Everybody who has a gentle heart will take interest in a baby. The babies of the Bible are especially interesting. Next to the infancy and childhood of Jesus, perhaps no Bible baby interests us so much as the infant Moses in his basket-boat among the bulrushes. Like the Lord Jesus, Moses was born on humble and even dangerous circumstances; but he grew up to be the deliverer of his people!
We will remember that Pharaoh had become alarmed at the rapid growth of the Hebrews, and he had determined to hinder the growth of their numbers. He first tried to weaken them by making them slaves and putting them to hard labor. But the more he afflicted them, the more they grew! So their service was made more rigorous, and their cruel bondage became more bitter; but it was useless, for they still increased marvelously. Then an even more inhumane scheme was ordered: every Hebrew male infant was to be drowned in the Nile River.
It was while this edict was in force that Moses was born. The prospect was not bright for the child’s future. But when God has a purpose and a work for a person’s life, the schemes of tyrants do not matter. Pharaoh was no match for God. It was God Himself Who ordered events in such a way that Pharaoh’s own daughter (who later grew to fame under the name Hatshepsut) unknowingly became the royal protector of the little child who would one day be the liberator of his own people.
Moses’ mother did her best to hide her baby and save his life, but the danger eventually became too great. So she very bravely set to work to weave a little ark, or basket, of bulrushes. She made it waterproof with slime and pitch, and then she put her baby into it and floated it among the reeds by the river’s edge. When she could no longer conceal him herself, she put him entirely out of her own hands, and into the Lord’s. And what did the Lord do? He took charge of the child. How wonderfully He arranged everything! All the promises to Abraham and all the hopes of the nation of Israel depended upon that baby – born in slavery, with the doom of death pronounced upon him; and now outside of his mother’s care, in a little basket-boat.
But Moses was perfectly safe, for God was watching over him. Was it merely an accident that the Egyptian princess came along just at that time? Certainly not! Even though she did not know it, she was actually on an errand of mercy for the Lord Whom she did not even worship. When she opened the basket, the baby was crying; and this cry touched her compassion. Meanwhile, Moses’ older sister had been watching faithfully; and the moment the little basket was brought to the princess, the Hebrew maiden was standing beside her, offering to call a Hebrew woman to care for the child. Naturally, the girl summoned her own mother, who was certainly very happy as she took her own baby again. She did not need to hide him now, for no one would dare to touch him; the princess of Egypt had adopted him, and the protection of the throne was over him.

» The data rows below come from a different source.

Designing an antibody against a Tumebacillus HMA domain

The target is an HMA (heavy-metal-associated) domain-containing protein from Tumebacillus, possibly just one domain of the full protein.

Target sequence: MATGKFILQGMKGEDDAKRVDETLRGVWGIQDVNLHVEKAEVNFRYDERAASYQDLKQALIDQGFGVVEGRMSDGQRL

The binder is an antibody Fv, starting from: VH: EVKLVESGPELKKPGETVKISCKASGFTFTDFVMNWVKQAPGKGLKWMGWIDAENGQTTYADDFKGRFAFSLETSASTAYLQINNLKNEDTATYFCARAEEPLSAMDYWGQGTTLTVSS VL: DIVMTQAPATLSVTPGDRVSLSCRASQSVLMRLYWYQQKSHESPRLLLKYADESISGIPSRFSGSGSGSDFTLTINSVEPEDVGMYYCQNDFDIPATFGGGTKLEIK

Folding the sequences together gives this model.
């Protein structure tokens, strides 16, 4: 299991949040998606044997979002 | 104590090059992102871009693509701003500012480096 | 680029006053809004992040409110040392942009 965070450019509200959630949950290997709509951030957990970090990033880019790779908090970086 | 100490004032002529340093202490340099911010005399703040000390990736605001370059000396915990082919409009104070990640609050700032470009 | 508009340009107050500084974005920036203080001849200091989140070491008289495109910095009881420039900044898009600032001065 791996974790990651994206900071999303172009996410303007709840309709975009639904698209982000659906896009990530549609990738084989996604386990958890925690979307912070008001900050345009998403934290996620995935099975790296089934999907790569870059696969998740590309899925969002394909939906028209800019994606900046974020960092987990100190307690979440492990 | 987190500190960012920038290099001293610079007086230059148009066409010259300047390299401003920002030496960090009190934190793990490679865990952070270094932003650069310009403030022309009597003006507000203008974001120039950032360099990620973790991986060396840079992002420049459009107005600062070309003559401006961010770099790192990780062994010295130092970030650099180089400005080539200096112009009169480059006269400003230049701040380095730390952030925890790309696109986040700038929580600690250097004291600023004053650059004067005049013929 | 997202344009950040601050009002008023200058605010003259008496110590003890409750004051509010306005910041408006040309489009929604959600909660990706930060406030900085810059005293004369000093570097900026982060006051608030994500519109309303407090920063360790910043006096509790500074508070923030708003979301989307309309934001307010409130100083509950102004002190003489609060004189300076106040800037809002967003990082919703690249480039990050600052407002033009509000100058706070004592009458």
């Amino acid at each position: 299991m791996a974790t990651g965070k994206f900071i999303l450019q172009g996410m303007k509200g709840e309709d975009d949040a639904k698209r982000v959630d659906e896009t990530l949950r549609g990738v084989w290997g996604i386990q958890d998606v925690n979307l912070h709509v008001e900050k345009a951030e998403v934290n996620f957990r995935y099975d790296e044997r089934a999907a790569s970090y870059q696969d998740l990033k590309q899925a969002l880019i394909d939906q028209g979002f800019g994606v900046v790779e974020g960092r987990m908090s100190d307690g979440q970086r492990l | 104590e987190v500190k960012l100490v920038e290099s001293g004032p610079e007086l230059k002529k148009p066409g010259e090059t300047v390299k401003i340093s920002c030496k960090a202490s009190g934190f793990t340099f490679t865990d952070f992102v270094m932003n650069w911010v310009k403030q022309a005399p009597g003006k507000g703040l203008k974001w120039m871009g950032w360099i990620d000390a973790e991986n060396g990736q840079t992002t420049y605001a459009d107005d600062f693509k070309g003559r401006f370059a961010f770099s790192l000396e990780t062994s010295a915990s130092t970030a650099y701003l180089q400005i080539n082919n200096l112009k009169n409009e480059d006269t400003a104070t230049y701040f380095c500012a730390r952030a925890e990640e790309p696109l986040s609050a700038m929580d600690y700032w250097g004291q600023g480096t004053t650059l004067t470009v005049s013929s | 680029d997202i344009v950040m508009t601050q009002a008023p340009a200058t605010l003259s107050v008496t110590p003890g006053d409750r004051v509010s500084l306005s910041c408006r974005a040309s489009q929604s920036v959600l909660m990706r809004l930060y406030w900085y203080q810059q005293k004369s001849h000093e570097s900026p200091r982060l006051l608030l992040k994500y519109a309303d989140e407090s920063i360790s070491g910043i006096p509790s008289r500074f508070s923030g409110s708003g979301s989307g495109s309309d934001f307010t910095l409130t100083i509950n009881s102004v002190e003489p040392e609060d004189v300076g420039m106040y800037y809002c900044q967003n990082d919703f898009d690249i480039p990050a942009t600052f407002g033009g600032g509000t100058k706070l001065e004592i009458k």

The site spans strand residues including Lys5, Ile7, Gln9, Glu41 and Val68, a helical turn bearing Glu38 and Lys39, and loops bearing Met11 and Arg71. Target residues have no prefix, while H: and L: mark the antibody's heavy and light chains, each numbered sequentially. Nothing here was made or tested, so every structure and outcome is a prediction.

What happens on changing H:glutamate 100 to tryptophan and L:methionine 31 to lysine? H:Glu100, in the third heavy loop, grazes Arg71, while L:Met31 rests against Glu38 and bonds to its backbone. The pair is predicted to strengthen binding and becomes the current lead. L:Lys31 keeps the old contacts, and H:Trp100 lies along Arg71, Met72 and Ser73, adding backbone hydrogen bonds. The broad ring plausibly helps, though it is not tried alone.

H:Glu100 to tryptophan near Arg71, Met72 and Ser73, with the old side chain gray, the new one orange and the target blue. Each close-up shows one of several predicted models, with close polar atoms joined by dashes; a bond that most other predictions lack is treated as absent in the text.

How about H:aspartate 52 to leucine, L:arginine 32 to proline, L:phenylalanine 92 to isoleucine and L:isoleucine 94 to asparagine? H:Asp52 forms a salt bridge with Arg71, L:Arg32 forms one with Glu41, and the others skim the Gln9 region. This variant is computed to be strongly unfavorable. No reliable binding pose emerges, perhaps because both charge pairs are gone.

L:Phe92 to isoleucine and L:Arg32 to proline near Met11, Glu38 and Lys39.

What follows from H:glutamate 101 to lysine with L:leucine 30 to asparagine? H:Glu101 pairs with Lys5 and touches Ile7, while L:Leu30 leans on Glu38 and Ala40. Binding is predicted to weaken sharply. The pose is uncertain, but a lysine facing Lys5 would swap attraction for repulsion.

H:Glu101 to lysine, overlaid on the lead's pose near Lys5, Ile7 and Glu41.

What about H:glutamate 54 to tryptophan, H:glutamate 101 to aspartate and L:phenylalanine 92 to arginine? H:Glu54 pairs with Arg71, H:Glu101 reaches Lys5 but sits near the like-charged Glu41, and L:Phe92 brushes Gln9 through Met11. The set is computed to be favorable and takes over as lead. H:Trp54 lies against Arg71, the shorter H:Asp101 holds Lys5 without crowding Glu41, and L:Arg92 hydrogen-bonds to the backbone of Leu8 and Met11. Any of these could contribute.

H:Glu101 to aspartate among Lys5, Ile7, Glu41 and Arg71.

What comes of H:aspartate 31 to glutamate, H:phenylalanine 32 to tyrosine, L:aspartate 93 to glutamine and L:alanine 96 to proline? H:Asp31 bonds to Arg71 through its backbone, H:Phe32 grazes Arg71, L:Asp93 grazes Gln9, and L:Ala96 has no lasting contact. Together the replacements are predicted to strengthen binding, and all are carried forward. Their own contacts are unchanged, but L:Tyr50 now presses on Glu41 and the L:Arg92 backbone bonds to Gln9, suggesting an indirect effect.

It was especially important that Moses should be brought up in his earliest days by his own mother. He must be trained with a Hebrew worldview, and with the knowledge of the true God of Israel. If he had been brought up from his infancy in the palace of Egypt, with Egyptian teachers, he never could have become the deliverer of his people. However, God arranged that at the proper time, he would also be instructed in Egyptian learning and Egyptian ways. When the time came for him to deliver his people out of Pharaoh’s hands, he would need great wisdom to take the great multitude of slaves, form them into a nation, train them for self-government, and prepare them for a glorious mission. To be prepared for all this work, Moses was placed in a position to learn the best of the world’s wisdom. But he never became an Egyptian; he always remained a loyal Hebrew. His mother had instructed him so well that the years of Egyptian teaching and influence could not undo her work. Christian parents – especially mothers – may take encouragement from this splendid outcome of the work of Moses’ mother. Let them fill their children’s minds and hearts with the best teachings and influences – training them to love God above all, and to be faithful and true to Him no matter what the cost will be.
But the training of Moses was not yet complete. He was not yet ready for his great work. We do not know how it came into his mind that he was to be the deliverer of his people, but we are suddenly presented with the fact that his heart was burning with the wish to help the oppressed Hebrews. When he killed an Egyptian who was brutally beating a Hebrew slave, he probably expected his people to accept him as their head and rise up against their cruel masters; but neither he nor they were not ready for this. Moses himself had to flee to Midian to escape Pharaoh’s vengeance. There in the wilderness, he entered the third part of his education. For 40 years, God Himself was his Teacher, instructing him in lessons which no one else could teach him.
Lord, help Your oppressed people of our present day to look to You alone for deliverance. Preserve our children in this evil age in which we live, and save them from being drowned in the rivers of sin and impurity which are flowing all around us. Help their parents to fill their hearts and minds with love to You! Amen.